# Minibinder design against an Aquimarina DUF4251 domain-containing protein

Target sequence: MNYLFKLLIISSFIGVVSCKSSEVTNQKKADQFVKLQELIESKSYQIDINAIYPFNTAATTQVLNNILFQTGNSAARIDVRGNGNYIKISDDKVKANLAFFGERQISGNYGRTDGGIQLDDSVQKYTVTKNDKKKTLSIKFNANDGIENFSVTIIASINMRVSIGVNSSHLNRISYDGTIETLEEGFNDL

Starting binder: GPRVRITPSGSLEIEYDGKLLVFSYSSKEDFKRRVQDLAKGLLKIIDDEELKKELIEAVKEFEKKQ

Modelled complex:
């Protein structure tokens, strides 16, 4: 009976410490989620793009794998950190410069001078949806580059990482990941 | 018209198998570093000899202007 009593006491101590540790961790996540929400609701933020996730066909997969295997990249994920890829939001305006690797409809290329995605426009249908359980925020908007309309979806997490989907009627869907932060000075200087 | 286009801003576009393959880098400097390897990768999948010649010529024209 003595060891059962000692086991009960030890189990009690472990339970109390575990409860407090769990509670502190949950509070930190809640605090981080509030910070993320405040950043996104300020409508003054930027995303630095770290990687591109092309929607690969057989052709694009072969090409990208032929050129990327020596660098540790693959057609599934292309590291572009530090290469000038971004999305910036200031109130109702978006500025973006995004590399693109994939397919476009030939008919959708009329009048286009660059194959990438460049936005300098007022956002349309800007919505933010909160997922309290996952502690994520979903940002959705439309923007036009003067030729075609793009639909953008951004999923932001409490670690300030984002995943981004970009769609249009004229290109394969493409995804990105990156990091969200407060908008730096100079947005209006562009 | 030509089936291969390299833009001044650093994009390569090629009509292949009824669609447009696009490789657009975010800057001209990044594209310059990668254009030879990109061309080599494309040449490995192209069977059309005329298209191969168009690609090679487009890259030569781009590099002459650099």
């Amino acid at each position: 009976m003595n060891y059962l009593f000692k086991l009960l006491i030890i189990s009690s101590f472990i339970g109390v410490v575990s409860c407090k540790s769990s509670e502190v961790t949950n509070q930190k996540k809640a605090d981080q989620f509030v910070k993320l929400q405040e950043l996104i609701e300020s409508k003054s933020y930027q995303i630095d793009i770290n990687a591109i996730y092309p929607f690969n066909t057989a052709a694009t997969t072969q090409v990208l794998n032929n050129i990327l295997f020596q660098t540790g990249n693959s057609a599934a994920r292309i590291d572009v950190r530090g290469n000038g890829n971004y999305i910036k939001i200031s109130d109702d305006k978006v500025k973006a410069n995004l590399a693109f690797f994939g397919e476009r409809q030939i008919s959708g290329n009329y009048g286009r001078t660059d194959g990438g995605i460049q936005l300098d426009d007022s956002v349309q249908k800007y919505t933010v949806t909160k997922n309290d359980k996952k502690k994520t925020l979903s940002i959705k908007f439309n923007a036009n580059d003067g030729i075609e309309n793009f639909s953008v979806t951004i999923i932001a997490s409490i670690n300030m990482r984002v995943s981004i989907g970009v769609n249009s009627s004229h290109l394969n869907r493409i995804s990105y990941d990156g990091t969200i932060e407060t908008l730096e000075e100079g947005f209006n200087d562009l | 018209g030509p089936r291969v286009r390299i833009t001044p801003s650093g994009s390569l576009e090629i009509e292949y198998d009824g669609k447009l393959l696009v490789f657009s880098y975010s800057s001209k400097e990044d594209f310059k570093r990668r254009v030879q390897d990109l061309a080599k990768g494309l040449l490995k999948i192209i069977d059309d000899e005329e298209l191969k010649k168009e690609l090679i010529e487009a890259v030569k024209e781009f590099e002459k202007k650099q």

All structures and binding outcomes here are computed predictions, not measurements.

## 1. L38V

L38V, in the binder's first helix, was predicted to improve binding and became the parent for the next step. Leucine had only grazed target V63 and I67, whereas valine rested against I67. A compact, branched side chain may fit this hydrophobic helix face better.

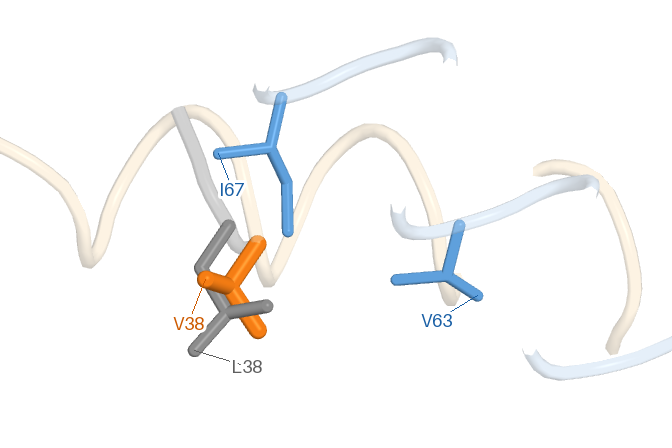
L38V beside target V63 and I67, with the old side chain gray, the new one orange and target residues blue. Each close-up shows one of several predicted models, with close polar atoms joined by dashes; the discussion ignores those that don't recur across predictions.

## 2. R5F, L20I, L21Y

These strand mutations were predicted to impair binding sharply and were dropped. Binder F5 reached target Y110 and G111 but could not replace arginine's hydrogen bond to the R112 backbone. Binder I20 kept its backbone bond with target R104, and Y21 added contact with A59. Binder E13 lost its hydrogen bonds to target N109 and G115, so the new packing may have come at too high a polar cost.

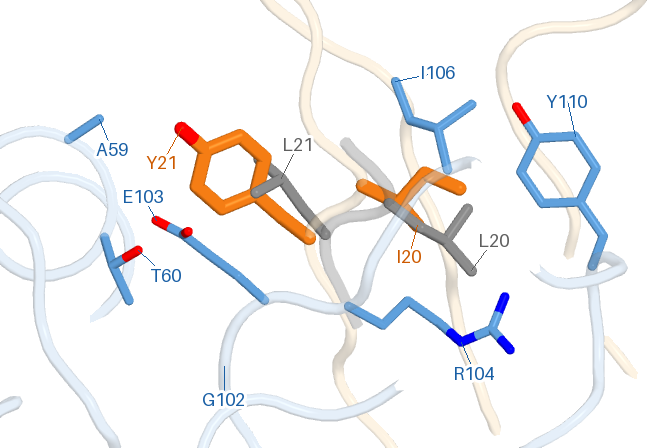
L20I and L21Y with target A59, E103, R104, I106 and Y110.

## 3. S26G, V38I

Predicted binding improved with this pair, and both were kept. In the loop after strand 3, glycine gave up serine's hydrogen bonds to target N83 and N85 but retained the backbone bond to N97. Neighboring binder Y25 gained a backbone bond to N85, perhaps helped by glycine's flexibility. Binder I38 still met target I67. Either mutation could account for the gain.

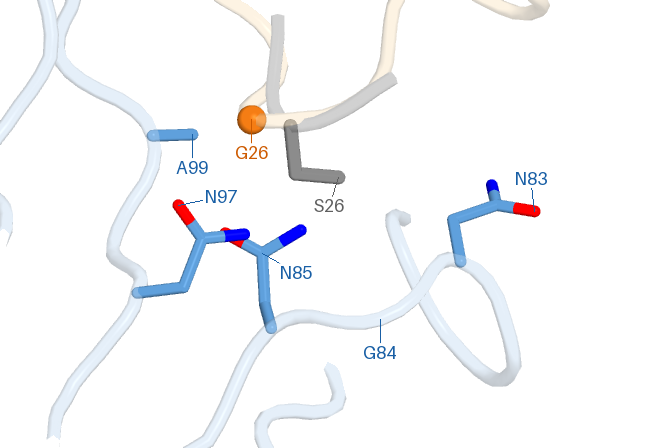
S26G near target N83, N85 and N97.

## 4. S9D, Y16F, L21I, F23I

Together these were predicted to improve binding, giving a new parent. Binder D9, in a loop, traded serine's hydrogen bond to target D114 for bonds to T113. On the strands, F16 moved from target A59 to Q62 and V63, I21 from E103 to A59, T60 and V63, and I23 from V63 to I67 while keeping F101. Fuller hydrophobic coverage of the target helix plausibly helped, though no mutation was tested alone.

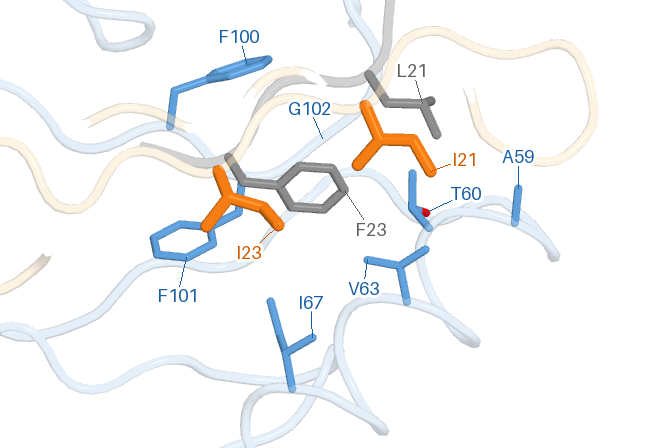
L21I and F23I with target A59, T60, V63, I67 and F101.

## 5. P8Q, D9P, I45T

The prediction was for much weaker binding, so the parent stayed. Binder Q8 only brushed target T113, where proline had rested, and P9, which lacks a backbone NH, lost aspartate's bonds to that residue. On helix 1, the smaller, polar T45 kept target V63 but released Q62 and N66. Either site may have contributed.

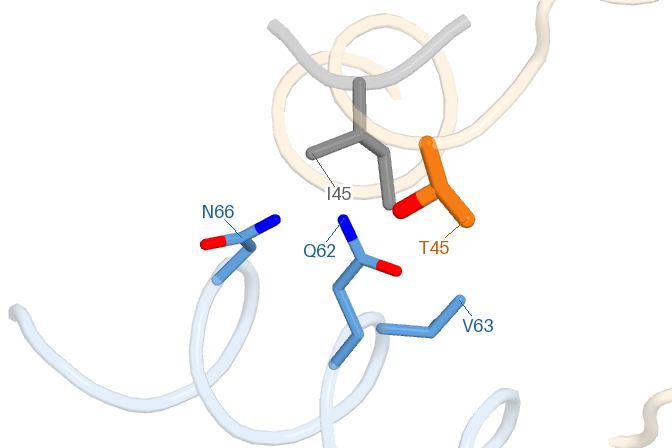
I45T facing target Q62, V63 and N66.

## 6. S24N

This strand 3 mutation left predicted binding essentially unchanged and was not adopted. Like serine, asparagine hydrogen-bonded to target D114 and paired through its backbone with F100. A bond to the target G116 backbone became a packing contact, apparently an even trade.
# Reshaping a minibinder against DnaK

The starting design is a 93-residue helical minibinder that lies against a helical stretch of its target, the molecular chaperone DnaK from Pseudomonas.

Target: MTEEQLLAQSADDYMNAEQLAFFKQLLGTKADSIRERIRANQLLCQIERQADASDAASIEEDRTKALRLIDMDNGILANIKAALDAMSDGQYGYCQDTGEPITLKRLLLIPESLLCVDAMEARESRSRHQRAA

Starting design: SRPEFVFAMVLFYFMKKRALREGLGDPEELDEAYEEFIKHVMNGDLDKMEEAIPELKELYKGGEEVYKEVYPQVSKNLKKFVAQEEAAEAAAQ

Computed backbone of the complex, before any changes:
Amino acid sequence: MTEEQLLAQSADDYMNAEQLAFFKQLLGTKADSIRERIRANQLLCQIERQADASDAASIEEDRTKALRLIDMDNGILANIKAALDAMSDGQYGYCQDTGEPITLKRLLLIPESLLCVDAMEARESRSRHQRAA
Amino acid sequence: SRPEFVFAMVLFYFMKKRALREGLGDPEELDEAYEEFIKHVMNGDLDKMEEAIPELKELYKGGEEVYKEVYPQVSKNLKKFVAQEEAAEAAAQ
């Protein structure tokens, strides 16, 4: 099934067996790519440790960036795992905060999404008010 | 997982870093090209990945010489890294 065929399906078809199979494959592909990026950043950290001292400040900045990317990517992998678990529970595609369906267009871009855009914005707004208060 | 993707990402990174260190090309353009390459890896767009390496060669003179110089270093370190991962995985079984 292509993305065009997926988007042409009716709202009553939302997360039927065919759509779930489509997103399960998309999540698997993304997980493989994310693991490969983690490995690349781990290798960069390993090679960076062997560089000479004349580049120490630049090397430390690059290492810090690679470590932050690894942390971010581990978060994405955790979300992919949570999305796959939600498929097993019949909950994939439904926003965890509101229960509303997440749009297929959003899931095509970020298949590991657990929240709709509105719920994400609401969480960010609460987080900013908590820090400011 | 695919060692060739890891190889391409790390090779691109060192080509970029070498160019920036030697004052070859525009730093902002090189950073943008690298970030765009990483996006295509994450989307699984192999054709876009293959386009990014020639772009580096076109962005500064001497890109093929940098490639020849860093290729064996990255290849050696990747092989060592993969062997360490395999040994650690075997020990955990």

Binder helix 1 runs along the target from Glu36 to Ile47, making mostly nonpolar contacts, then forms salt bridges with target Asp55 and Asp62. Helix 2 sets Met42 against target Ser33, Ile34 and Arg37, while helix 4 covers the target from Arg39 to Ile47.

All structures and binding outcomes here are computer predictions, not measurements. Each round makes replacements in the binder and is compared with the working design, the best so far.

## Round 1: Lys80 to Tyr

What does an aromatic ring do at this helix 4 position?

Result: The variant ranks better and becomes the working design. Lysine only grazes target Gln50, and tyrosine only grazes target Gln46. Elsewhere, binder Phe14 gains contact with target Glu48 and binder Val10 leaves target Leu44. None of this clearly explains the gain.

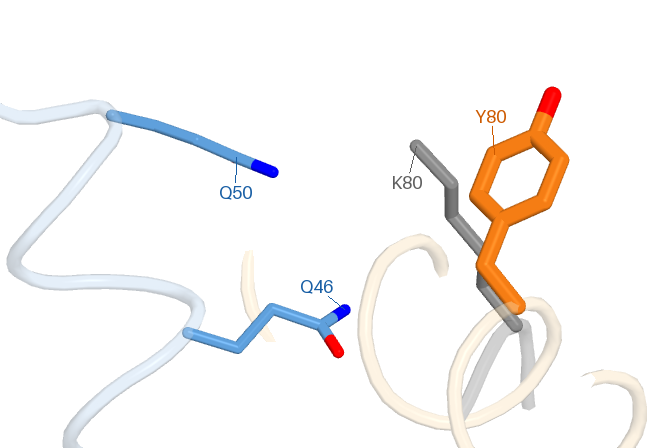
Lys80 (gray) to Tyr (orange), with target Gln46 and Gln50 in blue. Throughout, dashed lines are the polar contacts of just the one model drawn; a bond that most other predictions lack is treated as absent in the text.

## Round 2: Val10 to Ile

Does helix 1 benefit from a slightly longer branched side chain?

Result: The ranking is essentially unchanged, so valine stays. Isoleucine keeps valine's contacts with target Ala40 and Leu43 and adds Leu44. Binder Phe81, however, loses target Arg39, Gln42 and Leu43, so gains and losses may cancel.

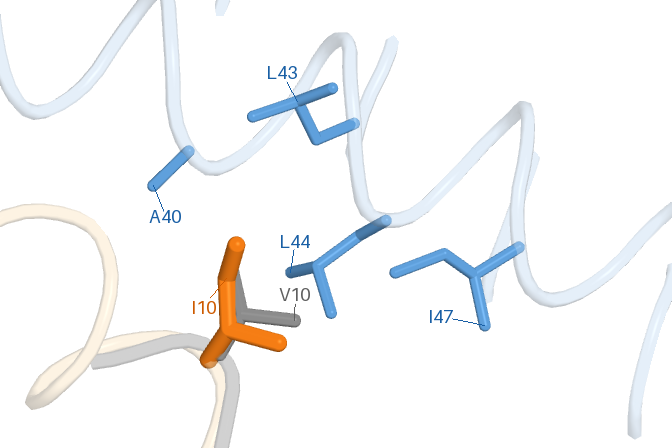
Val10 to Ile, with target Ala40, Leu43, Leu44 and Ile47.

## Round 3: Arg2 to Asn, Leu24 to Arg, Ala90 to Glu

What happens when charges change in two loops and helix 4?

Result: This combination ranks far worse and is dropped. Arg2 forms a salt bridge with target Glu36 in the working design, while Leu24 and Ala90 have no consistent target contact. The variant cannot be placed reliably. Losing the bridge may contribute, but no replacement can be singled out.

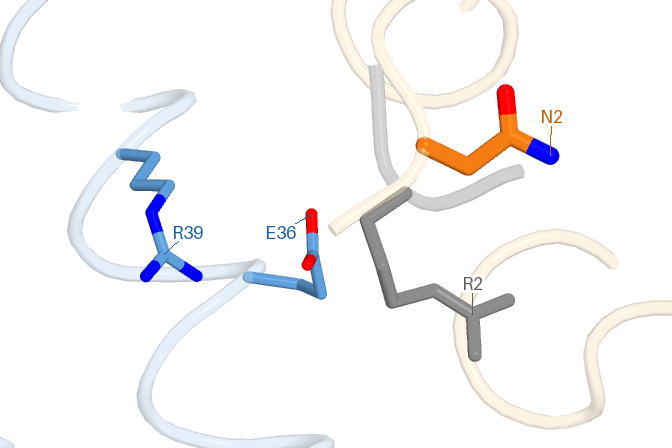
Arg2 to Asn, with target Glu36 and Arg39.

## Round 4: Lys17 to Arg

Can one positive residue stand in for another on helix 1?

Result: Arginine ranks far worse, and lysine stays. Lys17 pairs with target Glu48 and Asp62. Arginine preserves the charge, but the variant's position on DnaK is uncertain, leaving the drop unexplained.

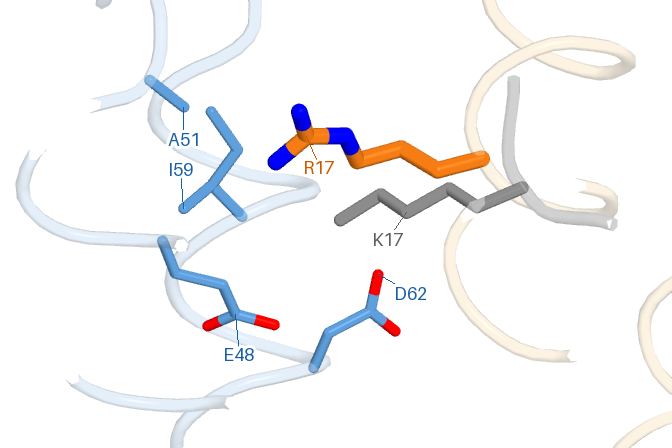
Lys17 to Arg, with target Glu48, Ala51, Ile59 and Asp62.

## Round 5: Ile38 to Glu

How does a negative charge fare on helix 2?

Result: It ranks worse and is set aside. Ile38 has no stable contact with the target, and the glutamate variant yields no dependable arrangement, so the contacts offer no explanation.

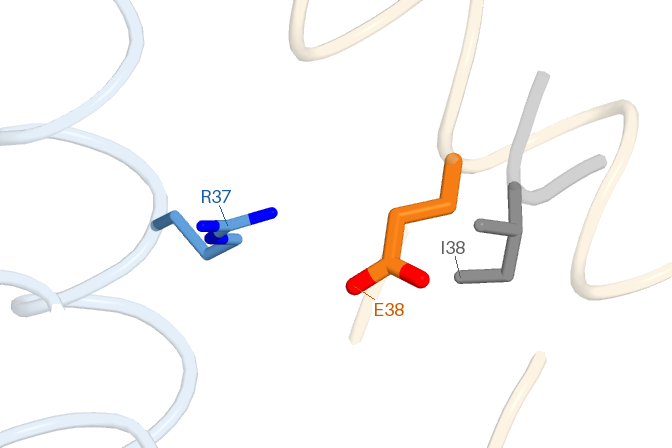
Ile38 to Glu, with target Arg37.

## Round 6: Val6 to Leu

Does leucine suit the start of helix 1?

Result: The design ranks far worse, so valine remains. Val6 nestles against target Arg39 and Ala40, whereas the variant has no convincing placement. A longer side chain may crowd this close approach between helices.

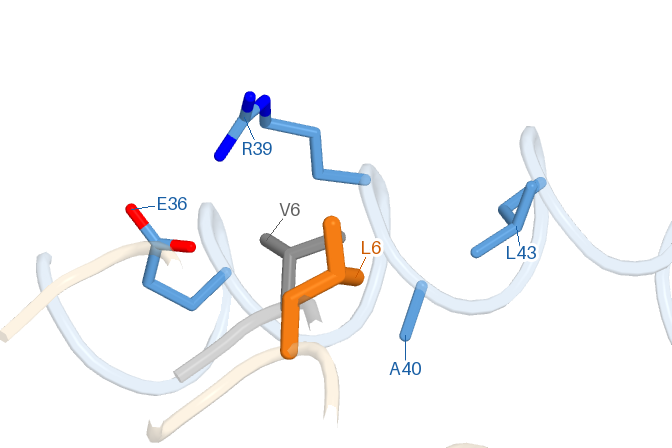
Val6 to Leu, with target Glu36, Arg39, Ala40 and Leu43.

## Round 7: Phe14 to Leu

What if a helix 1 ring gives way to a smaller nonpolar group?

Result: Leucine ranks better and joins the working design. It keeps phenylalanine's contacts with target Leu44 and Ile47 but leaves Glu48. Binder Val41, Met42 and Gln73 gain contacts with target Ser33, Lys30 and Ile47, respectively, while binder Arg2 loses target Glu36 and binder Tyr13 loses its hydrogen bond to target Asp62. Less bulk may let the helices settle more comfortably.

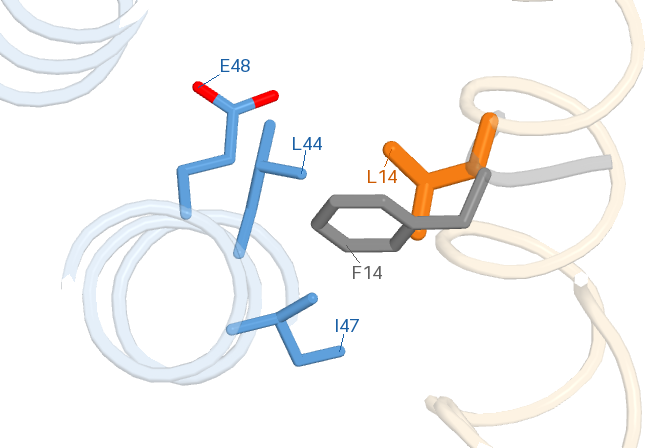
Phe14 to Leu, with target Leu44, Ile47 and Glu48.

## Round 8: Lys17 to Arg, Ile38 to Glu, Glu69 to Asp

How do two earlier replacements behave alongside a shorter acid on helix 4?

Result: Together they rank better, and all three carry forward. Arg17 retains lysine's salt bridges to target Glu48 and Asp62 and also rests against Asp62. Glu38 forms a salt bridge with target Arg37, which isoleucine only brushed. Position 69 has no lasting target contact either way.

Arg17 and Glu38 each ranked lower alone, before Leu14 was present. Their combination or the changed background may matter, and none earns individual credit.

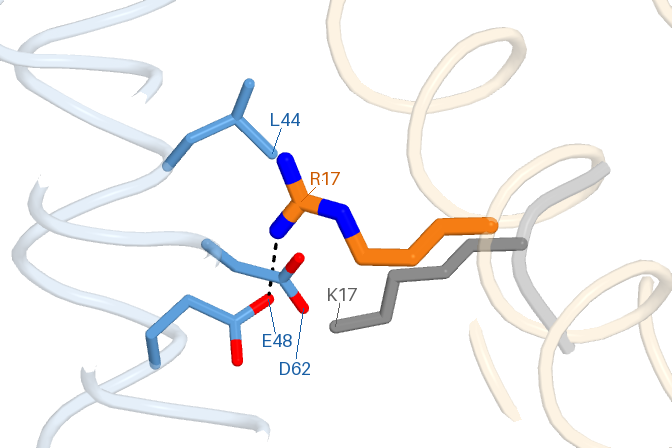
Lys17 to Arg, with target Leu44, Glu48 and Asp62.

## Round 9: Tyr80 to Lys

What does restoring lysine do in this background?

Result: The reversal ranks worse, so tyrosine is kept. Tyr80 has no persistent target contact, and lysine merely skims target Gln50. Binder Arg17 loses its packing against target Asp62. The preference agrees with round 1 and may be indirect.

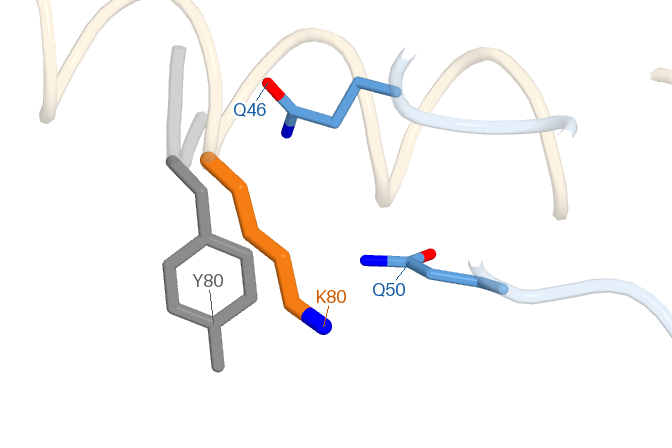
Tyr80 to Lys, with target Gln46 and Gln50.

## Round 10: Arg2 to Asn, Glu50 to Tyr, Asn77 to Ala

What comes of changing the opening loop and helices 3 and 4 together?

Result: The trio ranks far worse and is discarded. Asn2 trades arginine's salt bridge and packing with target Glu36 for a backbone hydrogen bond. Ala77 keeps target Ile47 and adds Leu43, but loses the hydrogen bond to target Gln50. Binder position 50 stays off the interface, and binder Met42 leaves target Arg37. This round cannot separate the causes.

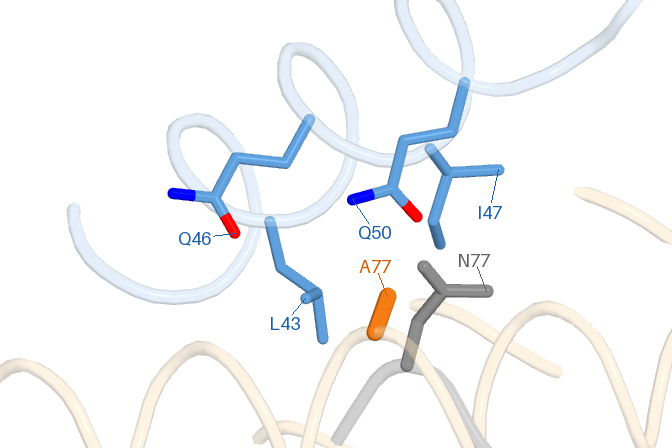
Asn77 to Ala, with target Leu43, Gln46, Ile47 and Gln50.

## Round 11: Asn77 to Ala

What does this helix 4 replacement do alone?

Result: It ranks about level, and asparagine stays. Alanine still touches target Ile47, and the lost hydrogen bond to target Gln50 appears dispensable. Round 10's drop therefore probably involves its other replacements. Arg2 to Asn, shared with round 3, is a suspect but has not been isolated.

::::::::

**What is required**
Transcribe, from the material above, the stretch starting at the line with "How does a negative charge fare on helix 2?" and ending at the line with "## Round 6: Val6 to Leu", both included, exactly. Do not carry over pictures.

**Response**
How does a negative charge fare on helix 2?

Result: It ranks worse and is set aside. Ile38 has no stable contact with the target, and the glutamate variant yields no dependable arrangement, so the contacts offer no explanation.

Ile38 to Glu, with target Arg37.

## Round 6: Val6 to Leu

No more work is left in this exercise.